Я не знал, что делать. Как мне тут все верно рассчитать и безошибочно предугадать? Да и что, собственно, предугадывать? Внутренний приговор она все равно вынесет, а вообще-то простит меня. Все вроде бы предугадано, предусмотрено. Что же за мелочь остается, что еще пугает? Бог знает! Я томился. Я понимал, что должен ей сказать и что если она даже не простит меня, предпочтет обругать и порвать со мной, мне это будет все же легче, чем и дальше держать в себе подлую правду. А вместе с тем что-то упорно мешало мне приступить к делу. Я решился, невзирая даже на ее чрезмерную красоту и утеснявшую меня необходимость особой ответственности, однако никак не начинал. Я сунул ей в руки какой-то альбом с художествами, а сам сел рядом с ней. Она с некоторой непосредственностью оперлась локтем о мое колено, прижалась плечом к моему плечу, видимо, после того поцелуя у метро она сразу почувствовала себя свободнее в моем обществе, взяла себе это право легко опираться на меня или даже захотела наверстать что-то из не бывших у нее времен жизни детей, когда те беспечно играют с взрослыми в очень близкие игры. Альбом она листала с полным равнодушием. Момент настал, час пробил! Ее шея - отнюдь не подобающая величавой женщине - ее тонкая шейка, нежная, с легким пушком, стояла, стебельком какого-то чудесного растения выгибаясь, перед моими глазами. Какую ответственность, кроме отцовской, я мог питать перед таким хрупким органом? Что меня могло пугать или тревожить в ней, даже если затем последуют и впрямь жутковатые вещи, вопли признаний, бредни полной откровенности, мольбы о прощении? Я нагнулся и поцеловал эту шейку.
- А! Значит, ты меня все-таки любишь? - спросила Машенька удивленным и нежно поплывшим голосом.
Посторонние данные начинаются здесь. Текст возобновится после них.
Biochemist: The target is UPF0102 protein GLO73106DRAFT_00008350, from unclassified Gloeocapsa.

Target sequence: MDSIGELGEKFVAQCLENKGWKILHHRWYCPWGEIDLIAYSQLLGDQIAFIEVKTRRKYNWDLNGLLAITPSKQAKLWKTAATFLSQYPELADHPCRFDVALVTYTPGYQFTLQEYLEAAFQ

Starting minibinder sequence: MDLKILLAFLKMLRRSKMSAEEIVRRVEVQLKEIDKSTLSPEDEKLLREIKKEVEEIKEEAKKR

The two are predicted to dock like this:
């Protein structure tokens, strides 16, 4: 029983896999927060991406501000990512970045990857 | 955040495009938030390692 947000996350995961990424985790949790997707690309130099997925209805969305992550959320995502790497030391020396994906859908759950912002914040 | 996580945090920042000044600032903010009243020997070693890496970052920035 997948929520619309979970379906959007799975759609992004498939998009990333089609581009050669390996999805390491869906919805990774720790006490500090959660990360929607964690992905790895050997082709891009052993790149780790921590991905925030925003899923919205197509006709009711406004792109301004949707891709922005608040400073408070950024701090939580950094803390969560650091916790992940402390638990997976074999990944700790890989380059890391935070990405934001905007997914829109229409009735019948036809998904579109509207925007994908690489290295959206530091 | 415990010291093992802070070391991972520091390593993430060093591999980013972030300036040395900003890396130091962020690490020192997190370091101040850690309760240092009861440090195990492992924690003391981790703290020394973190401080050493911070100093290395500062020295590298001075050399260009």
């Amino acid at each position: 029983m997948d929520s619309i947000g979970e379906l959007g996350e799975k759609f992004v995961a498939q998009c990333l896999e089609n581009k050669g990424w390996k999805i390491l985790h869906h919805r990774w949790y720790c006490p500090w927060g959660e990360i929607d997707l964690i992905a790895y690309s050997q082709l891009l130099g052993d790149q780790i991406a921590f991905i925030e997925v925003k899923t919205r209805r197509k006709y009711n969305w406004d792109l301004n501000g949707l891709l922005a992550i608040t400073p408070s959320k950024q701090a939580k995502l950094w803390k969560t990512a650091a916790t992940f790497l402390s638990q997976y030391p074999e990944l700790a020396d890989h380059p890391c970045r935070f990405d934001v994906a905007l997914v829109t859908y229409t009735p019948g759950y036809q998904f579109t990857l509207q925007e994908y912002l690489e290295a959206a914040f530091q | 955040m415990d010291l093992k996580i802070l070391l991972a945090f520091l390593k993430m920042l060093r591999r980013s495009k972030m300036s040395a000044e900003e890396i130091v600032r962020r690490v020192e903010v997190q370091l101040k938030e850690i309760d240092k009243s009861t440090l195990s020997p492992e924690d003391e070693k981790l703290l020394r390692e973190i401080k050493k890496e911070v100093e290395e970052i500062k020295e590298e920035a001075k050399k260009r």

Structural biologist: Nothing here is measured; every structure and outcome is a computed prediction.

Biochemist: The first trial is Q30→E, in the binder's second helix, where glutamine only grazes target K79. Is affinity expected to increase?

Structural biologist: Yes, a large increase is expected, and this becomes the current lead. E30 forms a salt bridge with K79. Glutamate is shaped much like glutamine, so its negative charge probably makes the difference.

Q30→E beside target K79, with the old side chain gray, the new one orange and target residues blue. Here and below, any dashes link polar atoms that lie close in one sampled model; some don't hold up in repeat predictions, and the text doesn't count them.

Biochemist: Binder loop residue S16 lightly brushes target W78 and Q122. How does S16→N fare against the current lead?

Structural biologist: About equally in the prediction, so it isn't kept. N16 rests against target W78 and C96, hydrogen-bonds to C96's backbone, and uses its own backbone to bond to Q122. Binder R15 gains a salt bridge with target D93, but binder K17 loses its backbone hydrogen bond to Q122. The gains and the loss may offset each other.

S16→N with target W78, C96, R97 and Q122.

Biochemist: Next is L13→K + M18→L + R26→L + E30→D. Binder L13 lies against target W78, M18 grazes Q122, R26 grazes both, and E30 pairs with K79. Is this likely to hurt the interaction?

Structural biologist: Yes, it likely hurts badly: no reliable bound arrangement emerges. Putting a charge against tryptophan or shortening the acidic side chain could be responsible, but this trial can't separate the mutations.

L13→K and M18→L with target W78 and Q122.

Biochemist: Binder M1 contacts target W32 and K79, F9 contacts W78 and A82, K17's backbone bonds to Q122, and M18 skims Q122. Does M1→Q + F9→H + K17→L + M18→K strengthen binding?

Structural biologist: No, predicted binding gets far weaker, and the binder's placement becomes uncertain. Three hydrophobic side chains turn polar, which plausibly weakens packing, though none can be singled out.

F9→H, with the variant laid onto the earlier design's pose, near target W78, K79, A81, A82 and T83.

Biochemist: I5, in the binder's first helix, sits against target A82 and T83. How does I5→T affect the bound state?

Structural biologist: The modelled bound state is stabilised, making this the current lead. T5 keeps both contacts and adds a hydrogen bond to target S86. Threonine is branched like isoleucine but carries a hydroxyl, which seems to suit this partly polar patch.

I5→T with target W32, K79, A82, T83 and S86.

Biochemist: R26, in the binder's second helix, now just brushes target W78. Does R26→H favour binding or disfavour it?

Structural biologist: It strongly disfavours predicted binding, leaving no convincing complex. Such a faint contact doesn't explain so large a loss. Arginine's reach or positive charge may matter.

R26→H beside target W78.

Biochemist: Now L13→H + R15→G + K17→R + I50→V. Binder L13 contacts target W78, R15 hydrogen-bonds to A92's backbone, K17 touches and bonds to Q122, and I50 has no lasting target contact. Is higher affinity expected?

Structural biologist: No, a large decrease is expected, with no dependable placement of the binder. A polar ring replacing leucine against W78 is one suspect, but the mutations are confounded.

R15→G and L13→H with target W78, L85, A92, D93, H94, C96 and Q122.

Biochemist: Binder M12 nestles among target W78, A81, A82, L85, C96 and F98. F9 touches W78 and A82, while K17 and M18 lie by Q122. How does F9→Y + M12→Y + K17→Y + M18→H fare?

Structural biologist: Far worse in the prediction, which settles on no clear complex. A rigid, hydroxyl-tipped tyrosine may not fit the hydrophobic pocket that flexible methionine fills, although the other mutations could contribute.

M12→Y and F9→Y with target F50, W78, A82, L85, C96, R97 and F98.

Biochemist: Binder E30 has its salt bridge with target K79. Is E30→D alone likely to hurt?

- Еще бы! - ответил я просто.
Поначалу это было все равно что съесть куриное крылышко, не думая, что съедаешь в сущности жизнь целой курицы, не тобой затеянную, не тебе подаренную. Но ведь не мог я только целовать ее шею и делать свои признания, не мог не знать, что так это не делается, так не полагается. Как же, я знал, что надобно большего, чего-то до крайности сильного и трепетного. И я вполне сознавал, что за столь легко поддающейся шейкой меня ждут куда более крупные и не столь невинные органы моей дочери, прямо сказать - члены, в общем, я знал, предвидел и предчувствовал весь ее масштаб, не совсем-то для меня и посильный, и не это ли сознание, действовавшее во мне, конечно же, и до поцелуя, заставило меня в каком-то даже испуге броситься и поцеловать ее?
И еще один момент. Еще прежде, чем она поставила свой нежный вопрос о любви, ее шею залила краска. Она не подняла головы, когда спрашивала. И все это говорило о ее невинности. Следовательно, она еще и наивна в некотором роде, она способна испугаться, если я осуществлю задуманное, она будет испуганно плакать и умолять меня прекратить мое умоисступление, и все это отразится на ней в высшей степени положительно, укрепит ее дух и красоту? Мое покаяние не развратит ни ее, ни меня самого? Я могу действовать смело, в полной уверенности, что ни одной наглой, развратной мыслишки не пробежит в ее головке, пока я буду в неистовстве рассказывать о своем проступке?
Мне вдруг пришло в голову, что не обязательно и неистовствовать, почему же не рассказать ей все спокойно и обстоятельно. Но поймет ли она тогда меня до конца? И что мне самому будет в такой исповеди? Я не очень-то хорошо понимал, что значит тут мое желание быть понятым ею до конца. Наверное, тут уже намечалось происшедшее со мной по-настоящему только сейчас, а именно возникшее у меня желание вслед за шеей расцеловать ее всю, несмотря на эту ее неожиданную невинность, а может быть, как раз и вследствие ее.